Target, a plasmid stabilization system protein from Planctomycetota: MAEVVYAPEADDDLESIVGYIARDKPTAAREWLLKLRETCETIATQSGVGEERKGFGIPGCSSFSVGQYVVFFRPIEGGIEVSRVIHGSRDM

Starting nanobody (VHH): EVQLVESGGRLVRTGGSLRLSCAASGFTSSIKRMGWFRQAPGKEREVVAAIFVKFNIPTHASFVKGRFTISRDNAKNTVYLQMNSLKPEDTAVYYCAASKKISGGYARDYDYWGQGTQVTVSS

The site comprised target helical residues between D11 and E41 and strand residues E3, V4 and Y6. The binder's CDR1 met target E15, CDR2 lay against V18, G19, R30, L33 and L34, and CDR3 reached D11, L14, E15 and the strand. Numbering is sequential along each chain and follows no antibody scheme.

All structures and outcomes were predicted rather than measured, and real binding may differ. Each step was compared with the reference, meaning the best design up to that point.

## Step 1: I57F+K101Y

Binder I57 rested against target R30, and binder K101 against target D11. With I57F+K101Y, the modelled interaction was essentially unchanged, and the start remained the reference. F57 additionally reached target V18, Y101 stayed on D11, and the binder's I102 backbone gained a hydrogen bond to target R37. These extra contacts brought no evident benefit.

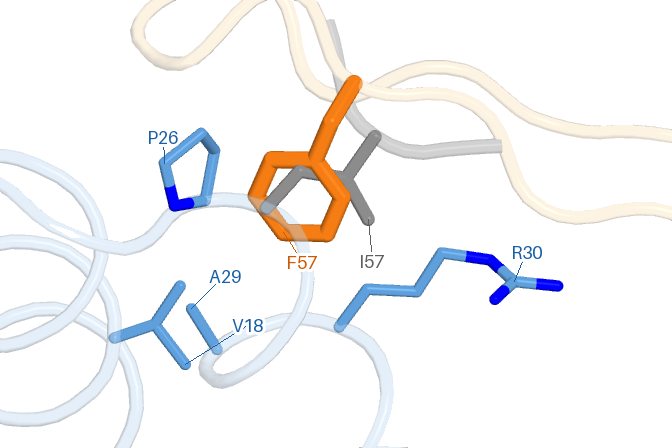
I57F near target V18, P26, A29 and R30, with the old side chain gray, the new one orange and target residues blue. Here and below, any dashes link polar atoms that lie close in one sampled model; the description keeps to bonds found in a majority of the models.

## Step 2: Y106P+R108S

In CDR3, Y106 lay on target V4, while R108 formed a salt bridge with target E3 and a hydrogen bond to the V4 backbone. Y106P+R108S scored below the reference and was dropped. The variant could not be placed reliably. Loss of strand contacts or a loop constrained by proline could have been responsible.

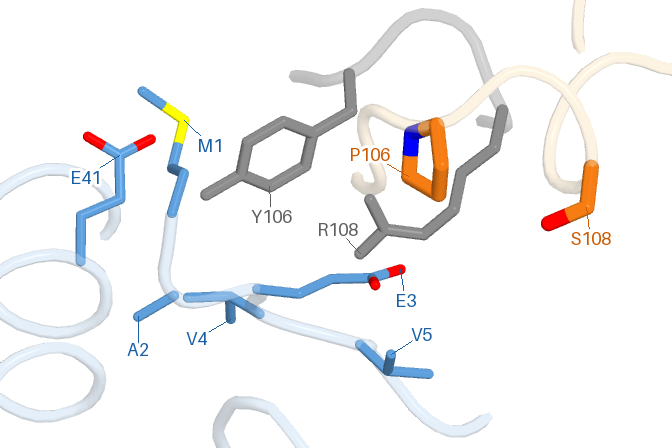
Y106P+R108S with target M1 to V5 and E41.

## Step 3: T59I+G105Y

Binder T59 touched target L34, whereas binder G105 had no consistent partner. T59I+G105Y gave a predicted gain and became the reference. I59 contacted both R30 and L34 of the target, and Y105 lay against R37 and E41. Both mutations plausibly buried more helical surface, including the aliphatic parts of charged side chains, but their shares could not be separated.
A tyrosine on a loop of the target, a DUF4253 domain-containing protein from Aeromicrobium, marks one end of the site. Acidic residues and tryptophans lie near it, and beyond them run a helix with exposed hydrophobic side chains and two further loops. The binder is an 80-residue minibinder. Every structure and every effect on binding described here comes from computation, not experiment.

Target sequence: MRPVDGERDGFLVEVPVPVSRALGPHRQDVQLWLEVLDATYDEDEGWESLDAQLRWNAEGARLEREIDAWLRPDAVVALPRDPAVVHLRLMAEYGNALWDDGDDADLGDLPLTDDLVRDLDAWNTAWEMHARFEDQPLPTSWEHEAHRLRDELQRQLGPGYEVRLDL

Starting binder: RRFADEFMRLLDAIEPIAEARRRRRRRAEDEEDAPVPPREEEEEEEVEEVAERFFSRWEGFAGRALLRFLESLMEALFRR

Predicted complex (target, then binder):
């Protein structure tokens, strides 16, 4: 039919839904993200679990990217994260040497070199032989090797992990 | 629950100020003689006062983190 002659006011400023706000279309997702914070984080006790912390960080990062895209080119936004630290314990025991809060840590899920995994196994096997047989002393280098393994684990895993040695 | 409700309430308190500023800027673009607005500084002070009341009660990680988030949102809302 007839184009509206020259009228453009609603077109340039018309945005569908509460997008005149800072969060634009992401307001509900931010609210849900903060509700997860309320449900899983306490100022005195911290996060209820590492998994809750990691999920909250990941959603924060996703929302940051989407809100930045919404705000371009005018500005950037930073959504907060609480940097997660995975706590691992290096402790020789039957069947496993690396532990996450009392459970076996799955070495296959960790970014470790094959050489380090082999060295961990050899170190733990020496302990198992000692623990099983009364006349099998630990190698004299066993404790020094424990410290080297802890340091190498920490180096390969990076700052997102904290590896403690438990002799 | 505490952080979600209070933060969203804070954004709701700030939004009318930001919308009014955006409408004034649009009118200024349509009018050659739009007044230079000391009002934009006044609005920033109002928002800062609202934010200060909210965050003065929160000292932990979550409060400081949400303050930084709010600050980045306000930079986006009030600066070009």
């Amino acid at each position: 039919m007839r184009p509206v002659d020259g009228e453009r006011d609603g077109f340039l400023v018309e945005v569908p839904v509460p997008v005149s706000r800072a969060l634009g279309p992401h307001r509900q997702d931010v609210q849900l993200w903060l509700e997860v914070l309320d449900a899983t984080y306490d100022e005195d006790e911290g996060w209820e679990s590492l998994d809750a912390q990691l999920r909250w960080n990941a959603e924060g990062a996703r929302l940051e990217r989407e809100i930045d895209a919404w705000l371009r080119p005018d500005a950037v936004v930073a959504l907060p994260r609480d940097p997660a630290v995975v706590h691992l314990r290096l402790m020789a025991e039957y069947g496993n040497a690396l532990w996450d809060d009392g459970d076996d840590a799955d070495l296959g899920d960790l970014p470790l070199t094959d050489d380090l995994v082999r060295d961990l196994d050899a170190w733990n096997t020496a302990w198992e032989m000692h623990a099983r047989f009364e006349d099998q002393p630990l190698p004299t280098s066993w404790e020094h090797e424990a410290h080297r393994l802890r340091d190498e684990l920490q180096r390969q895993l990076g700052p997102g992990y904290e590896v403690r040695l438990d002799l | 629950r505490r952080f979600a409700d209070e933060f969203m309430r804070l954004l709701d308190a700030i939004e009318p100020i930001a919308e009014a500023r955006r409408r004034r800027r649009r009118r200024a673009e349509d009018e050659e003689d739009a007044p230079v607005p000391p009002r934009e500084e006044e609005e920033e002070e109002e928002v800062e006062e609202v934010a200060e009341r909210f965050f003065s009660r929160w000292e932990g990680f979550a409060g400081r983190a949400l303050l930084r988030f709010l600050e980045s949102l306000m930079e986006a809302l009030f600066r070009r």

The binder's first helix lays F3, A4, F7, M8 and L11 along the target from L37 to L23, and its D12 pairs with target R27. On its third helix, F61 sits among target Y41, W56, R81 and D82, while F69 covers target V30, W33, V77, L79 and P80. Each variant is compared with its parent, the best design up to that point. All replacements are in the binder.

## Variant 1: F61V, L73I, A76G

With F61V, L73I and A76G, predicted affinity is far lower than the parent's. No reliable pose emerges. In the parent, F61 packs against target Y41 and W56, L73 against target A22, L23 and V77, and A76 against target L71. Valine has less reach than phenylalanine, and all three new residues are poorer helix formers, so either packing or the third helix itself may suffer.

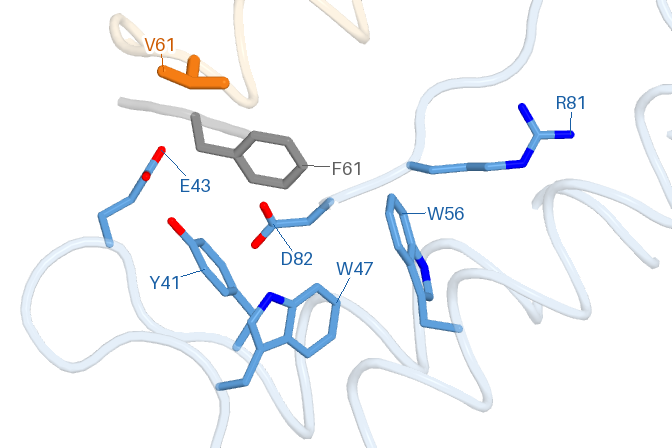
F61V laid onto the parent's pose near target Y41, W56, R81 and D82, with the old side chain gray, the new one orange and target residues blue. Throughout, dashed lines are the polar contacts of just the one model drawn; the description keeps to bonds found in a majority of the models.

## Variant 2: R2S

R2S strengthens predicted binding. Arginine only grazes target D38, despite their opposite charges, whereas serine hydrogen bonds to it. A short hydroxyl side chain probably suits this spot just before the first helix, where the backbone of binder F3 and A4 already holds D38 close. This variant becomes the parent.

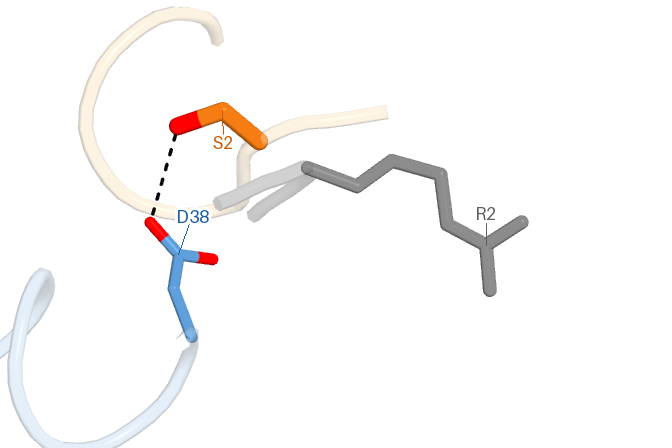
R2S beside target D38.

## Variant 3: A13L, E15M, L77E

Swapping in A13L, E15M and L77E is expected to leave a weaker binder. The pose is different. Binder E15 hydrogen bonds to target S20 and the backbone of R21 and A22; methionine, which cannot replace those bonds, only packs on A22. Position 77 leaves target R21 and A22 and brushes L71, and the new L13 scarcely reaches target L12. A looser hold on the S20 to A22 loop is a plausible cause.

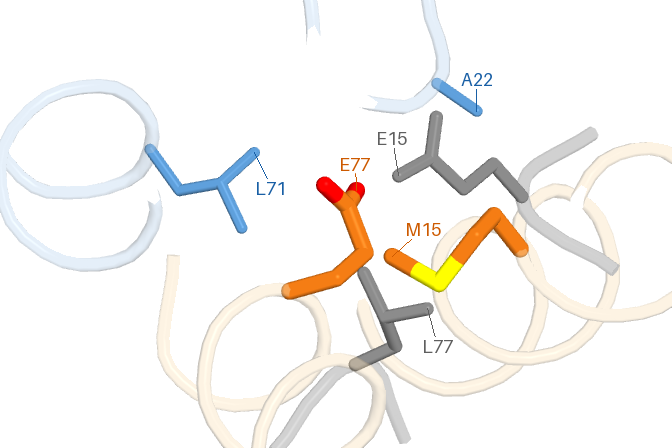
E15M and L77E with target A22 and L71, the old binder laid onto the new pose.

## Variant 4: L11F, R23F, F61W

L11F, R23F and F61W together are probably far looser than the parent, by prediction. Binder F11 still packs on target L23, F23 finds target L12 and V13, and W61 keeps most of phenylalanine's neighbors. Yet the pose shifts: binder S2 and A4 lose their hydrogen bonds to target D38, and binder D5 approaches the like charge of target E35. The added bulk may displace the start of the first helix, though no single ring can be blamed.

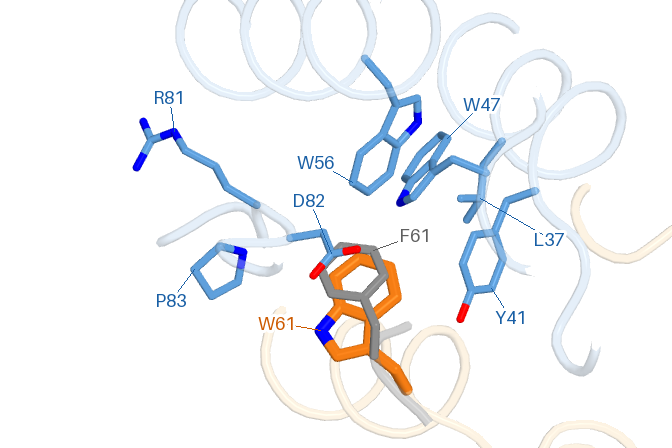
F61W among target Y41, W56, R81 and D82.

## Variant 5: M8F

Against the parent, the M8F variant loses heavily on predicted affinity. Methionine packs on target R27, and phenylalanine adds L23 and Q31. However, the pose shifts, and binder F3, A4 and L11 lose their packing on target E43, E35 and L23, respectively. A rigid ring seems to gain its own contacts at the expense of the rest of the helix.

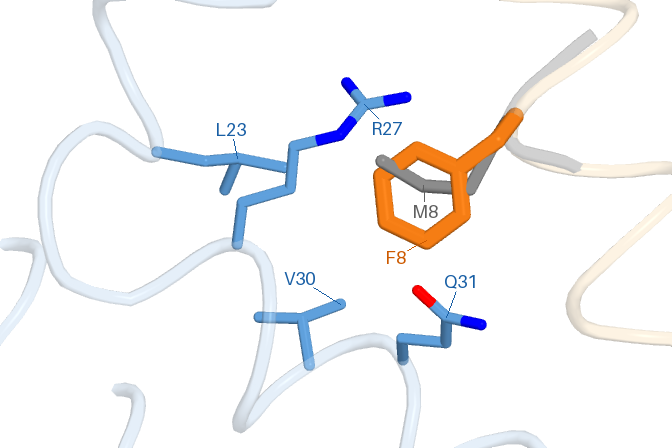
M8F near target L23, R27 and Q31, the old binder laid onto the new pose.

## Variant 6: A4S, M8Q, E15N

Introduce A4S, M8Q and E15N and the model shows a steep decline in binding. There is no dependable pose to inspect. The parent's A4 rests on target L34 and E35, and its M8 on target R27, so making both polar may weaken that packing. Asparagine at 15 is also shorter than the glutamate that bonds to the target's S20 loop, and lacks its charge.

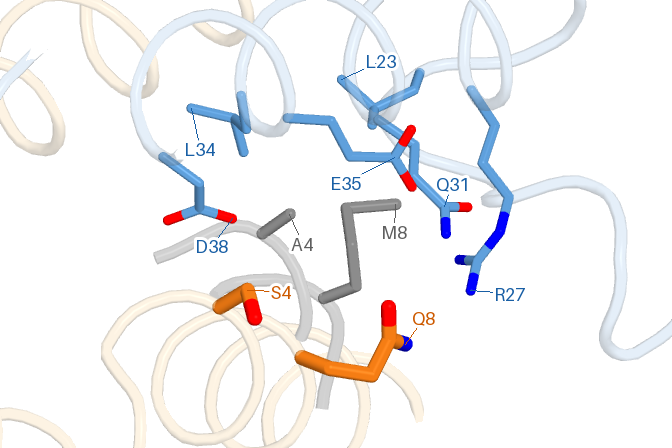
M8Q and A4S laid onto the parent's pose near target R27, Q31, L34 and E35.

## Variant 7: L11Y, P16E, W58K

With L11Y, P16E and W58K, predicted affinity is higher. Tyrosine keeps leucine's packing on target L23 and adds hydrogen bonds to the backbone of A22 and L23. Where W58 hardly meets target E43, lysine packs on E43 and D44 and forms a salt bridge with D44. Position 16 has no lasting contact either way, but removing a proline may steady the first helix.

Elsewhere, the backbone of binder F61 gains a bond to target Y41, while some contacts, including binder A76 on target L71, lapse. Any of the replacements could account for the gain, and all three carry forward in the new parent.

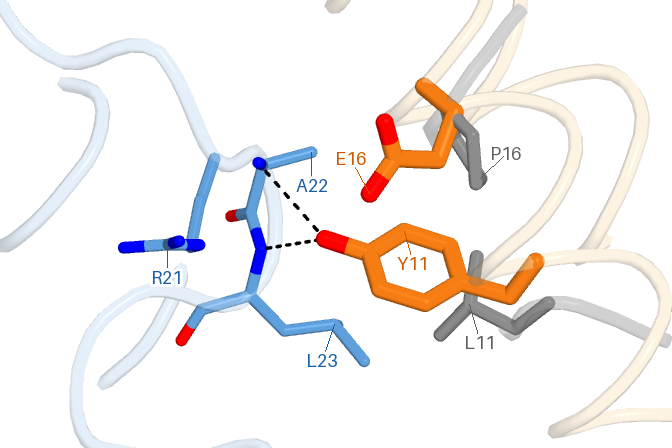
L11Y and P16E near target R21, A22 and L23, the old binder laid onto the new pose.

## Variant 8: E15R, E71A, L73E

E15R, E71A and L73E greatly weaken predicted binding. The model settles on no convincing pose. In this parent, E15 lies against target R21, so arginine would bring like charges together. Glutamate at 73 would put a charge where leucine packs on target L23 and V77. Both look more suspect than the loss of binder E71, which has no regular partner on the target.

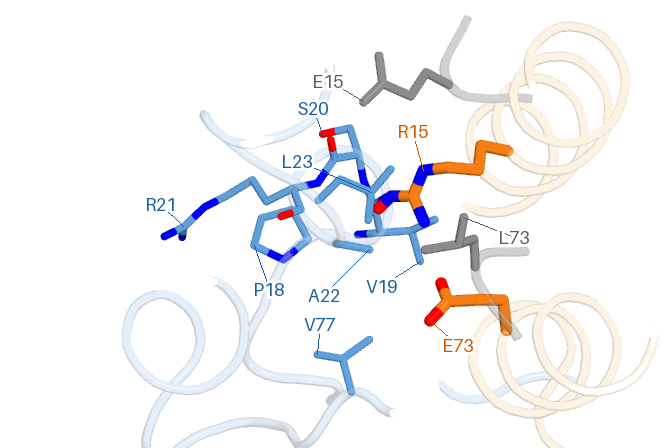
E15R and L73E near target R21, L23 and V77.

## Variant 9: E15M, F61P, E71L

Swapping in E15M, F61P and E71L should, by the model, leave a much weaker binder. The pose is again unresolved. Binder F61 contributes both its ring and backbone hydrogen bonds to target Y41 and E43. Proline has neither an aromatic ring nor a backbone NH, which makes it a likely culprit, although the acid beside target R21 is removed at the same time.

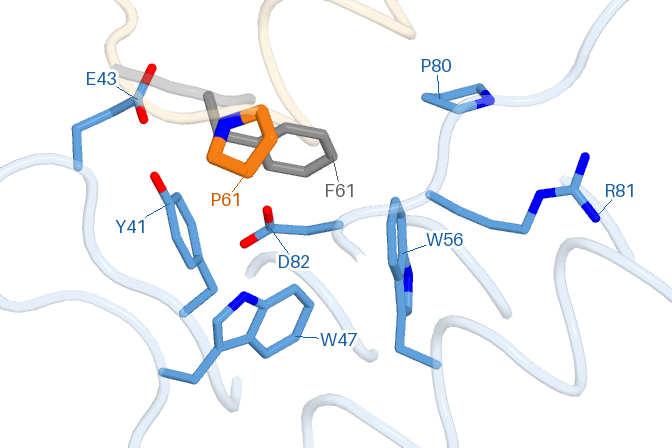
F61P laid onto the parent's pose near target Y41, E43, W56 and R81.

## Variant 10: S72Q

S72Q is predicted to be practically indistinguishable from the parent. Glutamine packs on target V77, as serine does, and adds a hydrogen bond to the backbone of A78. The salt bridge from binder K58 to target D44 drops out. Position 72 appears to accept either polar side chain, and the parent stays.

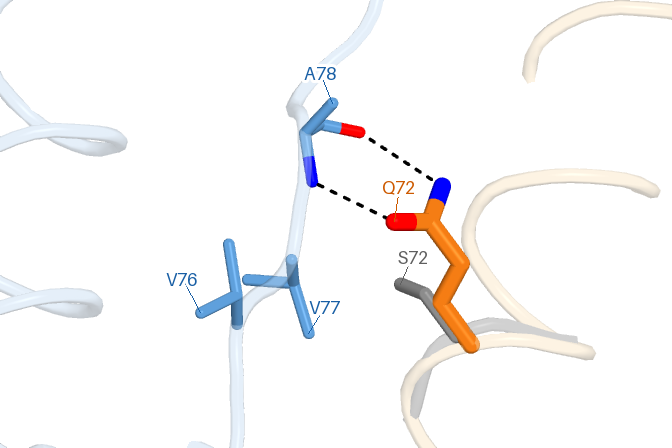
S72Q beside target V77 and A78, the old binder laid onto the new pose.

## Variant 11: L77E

- Assigned task -
A verbatim transcription is needed of the lines above, starting at the line with "M8F near target" and ending at the line with "## Variant 6: A4S, M8Q, E15N", both included, and of nothing else.

- Task output -
M8F near target L23, R27 and Q31, the old binder laid onto the new pose.

## Variant 6: A4S, M8Q, E15N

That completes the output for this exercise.